她睨一眼杨昪,直起身道:“我回去了,今天谢谢你送我。往后若得空,可以来宫里找我说话。”
杨昪拱手:“恭送姚母妃。”
姚老太妃摆摆手,带着侍从们入了宫门。
女婢疑惑道:“娘娘为何与秦王那般说法?”
姚老太妃撇撇嘴:“我如何说重要吗?他相不相信,还是取决于他自己的认知……若真想知道,问太后不就得了?从前他们小的时候,除了长宁,太后就与他走得最近,还当我不知道呢。”
女婢笑说:“毕竟今时不同往日了。
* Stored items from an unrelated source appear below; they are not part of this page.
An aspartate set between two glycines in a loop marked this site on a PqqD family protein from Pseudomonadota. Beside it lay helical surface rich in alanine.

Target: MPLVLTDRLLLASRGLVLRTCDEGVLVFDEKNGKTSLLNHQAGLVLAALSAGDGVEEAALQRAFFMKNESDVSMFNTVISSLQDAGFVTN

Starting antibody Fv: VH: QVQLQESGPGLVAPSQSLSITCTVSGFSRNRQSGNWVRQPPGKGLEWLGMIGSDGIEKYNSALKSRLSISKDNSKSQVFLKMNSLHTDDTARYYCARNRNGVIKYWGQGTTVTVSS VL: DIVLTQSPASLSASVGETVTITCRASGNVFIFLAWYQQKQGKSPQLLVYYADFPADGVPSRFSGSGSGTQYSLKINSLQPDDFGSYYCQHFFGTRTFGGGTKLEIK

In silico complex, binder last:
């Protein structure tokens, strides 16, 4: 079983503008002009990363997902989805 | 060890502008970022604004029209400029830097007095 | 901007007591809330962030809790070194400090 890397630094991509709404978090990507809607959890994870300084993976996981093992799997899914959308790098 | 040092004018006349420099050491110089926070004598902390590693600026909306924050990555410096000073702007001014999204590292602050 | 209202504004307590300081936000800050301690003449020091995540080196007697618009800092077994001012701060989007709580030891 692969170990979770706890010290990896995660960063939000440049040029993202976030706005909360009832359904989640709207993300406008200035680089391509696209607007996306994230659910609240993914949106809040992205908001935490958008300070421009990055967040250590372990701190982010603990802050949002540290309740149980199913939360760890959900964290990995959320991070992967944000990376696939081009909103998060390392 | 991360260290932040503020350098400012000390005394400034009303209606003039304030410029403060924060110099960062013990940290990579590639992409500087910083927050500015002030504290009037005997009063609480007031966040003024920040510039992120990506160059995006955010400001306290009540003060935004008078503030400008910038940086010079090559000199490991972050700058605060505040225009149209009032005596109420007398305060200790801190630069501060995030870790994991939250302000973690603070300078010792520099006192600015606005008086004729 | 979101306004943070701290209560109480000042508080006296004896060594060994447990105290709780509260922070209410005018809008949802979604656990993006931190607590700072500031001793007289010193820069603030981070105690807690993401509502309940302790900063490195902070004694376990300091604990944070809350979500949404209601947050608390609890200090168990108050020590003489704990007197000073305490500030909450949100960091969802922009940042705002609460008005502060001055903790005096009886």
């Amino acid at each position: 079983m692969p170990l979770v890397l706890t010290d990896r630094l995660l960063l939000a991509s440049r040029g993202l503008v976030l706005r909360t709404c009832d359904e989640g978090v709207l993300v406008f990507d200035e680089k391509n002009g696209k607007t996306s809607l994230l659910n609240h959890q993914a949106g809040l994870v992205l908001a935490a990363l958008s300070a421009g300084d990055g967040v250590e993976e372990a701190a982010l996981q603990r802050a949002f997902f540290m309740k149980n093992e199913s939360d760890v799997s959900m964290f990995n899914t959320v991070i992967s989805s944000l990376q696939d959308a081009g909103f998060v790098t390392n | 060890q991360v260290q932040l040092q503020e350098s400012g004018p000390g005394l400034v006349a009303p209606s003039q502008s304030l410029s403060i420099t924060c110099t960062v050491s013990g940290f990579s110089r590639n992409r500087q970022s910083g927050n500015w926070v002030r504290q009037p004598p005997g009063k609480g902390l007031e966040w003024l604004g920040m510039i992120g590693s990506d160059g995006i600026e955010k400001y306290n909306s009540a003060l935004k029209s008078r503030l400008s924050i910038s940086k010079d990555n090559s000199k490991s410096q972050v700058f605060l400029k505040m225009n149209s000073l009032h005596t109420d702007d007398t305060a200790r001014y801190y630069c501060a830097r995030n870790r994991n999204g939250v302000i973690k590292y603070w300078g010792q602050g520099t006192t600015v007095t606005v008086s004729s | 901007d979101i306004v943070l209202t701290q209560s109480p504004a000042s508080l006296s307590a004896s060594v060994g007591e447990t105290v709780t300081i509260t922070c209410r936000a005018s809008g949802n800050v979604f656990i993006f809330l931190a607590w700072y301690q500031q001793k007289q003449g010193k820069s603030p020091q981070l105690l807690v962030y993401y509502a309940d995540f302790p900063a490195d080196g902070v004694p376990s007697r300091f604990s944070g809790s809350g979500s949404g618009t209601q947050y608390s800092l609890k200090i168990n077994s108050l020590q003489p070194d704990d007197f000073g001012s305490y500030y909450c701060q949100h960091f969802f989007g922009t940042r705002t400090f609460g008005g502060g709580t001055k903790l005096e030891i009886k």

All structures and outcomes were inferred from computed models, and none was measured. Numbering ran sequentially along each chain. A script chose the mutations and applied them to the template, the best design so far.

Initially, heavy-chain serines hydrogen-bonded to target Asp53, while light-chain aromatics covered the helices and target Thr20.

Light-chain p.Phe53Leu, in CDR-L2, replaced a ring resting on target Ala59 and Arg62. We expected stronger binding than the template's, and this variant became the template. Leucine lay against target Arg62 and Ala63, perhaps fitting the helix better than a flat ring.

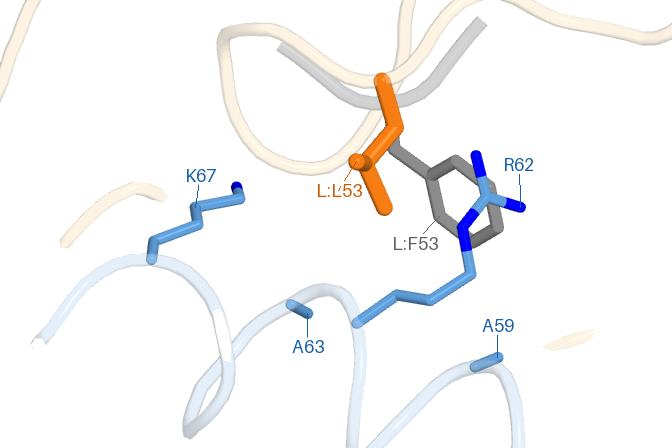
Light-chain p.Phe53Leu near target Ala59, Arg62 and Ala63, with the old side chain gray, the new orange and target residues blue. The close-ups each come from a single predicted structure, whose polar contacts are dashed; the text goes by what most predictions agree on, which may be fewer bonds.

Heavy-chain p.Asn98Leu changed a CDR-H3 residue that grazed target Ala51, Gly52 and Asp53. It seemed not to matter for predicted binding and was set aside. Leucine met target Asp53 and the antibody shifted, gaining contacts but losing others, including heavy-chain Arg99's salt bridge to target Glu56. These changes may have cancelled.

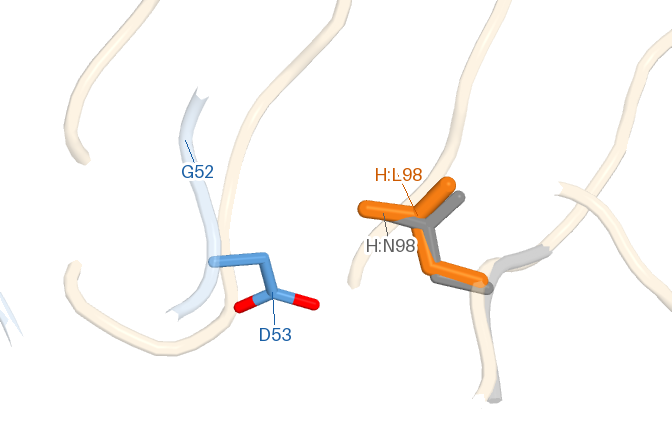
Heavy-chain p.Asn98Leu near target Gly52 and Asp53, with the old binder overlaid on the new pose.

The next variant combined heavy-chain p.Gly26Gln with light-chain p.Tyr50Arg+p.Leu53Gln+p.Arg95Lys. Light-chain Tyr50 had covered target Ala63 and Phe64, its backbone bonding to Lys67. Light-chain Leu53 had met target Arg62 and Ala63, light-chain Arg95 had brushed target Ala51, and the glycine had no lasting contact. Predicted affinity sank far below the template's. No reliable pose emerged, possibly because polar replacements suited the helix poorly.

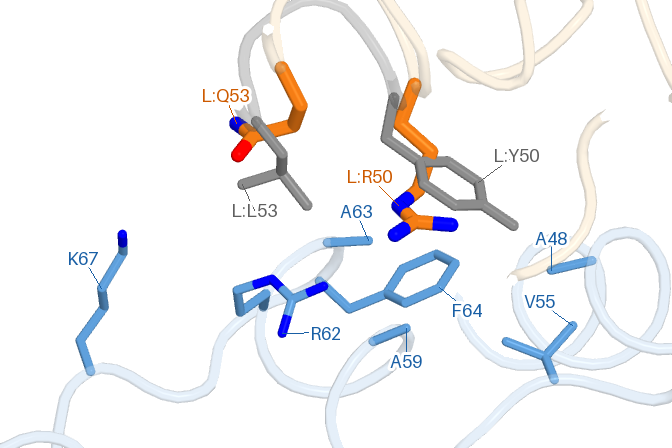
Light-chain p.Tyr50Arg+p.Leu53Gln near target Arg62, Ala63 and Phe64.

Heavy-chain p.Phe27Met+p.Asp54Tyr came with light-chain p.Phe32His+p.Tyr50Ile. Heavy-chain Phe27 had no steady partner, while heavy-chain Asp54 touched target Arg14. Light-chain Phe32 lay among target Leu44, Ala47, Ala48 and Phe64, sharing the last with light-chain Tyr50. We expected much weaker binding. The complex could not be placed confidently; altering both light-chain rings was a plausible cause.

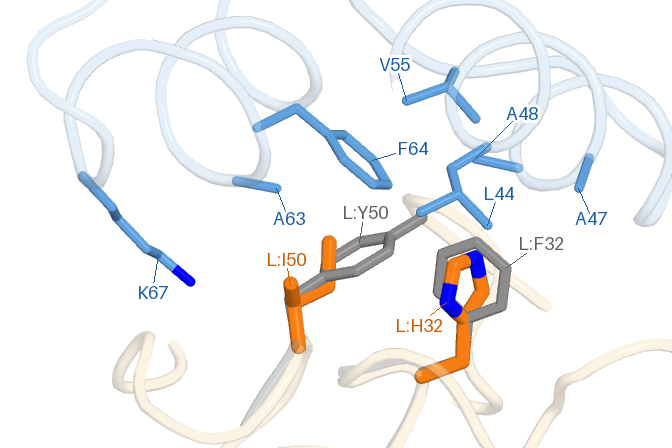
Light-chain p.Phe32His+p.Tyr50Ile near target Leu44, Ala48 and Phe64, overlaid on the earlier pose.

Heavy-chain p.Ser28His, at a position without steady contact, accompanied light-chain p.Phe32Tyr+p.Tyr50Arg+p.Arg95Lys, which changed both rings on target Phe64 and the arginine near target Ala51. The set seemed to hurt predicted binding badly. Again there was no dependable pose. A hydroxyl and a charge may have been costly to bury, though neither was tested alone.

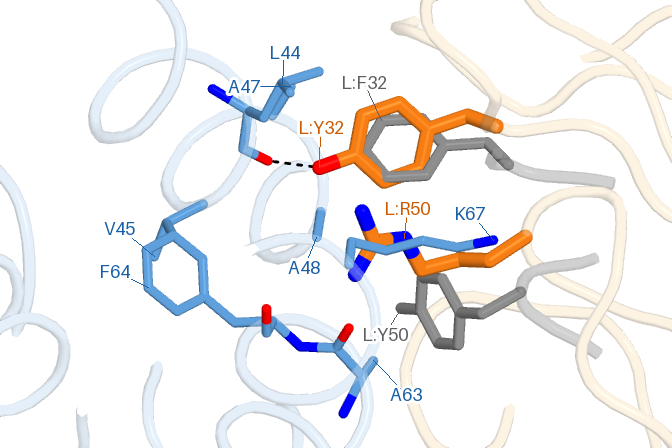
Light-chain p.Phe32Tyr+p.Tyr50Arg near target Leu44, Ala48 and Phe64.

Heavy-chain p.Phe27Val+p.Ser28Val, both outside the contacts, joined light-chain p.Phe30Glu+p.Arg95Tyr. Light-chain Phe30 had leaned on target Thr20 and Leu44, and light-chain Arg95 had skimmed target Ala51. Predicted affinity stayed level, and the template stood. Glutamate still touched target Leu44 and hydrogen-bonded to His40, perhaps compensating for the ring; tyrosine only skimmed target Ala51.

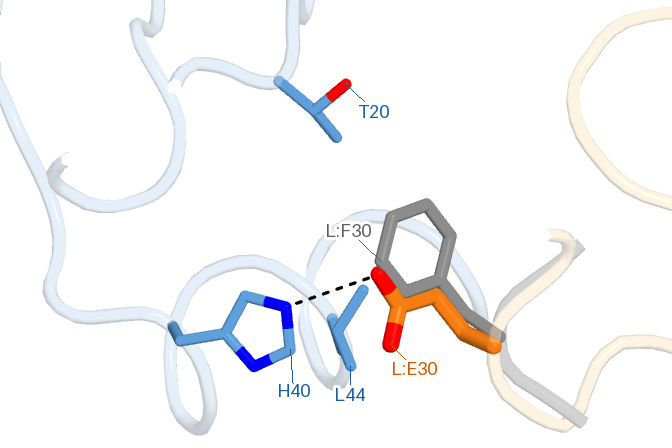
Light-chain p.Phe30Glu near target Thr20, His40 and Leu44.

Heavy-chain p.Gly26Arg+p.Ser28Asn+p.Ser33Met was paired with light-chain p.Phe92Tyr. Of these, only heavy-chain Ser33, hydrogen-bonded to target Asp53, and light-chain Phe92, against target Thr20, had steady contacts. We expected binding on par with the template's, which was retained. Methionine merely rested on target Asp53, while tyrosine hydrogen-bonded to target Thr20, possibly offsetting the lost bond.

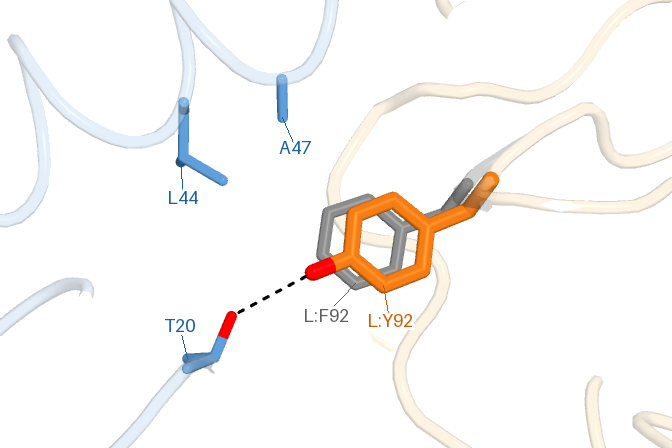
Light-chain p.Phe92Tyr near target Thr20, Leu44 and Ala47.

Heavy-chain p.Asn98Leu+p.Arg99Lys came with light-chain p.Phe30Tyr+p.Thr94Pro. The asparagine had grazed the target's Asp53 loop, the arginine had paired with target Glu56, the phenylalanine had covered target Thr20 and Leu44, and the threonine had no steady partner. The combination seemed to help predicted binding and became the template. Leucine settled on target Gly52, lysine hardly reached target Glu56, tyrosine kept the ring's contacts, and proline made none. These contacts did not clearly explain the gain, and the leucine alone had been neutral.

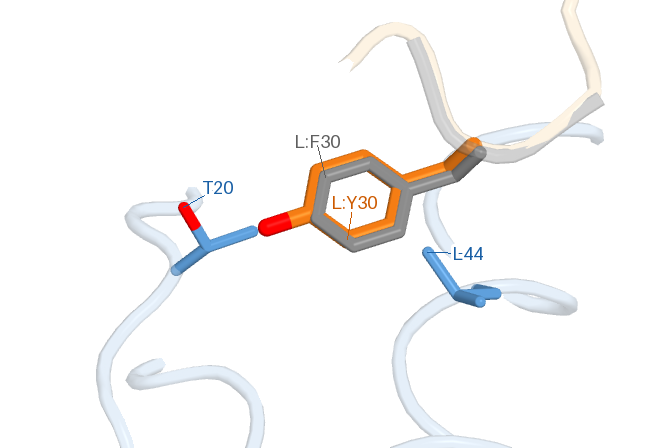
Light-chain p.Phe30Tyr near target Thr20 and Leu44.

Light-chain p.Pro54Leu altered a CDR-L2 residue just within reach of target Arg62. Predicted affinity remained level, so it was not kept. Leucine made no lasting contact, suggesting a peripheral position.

”
姚老太妃眯了眯眼,毫不在意道:“太后走到今天,这般威望,还有什么可怕的?除非那老三糊涂,硬要与她对着干……我敢打赌,只要老三与太后一条心,就再没什么势力能毁掉太后如今的地位。”
女婢附和道:“您说的是。”
姚老太妃却又叹气:“不过谁知道呢?人心这种东西……最是难测啊。”
……
新科进士放榜的第九日,朝廷在畅春园设赏花宴。所有新科进士与王公大臣都会到场。往年宴席惯例,那些大臣家中的夫人也会带着自家女儿赴宴,有看得上眼的,就挑一个佳婿回去。
杨昪步入园中,正看到前方三三两两的人群。有两个衣着鲜艳的少女从旁走过,一个穿着碧绿衣裳的少女道:“你瞧见今年的探花郎了吗?他可真好看!”
“早瞧见了,之前新科进士骑马游街的时候我就挤上街看过了,一众进士中,独他相貌最为出尘。不过那天他好像有什么事,中途就被人叫走了,我想跟过去看,却被那些官兵挤开了。”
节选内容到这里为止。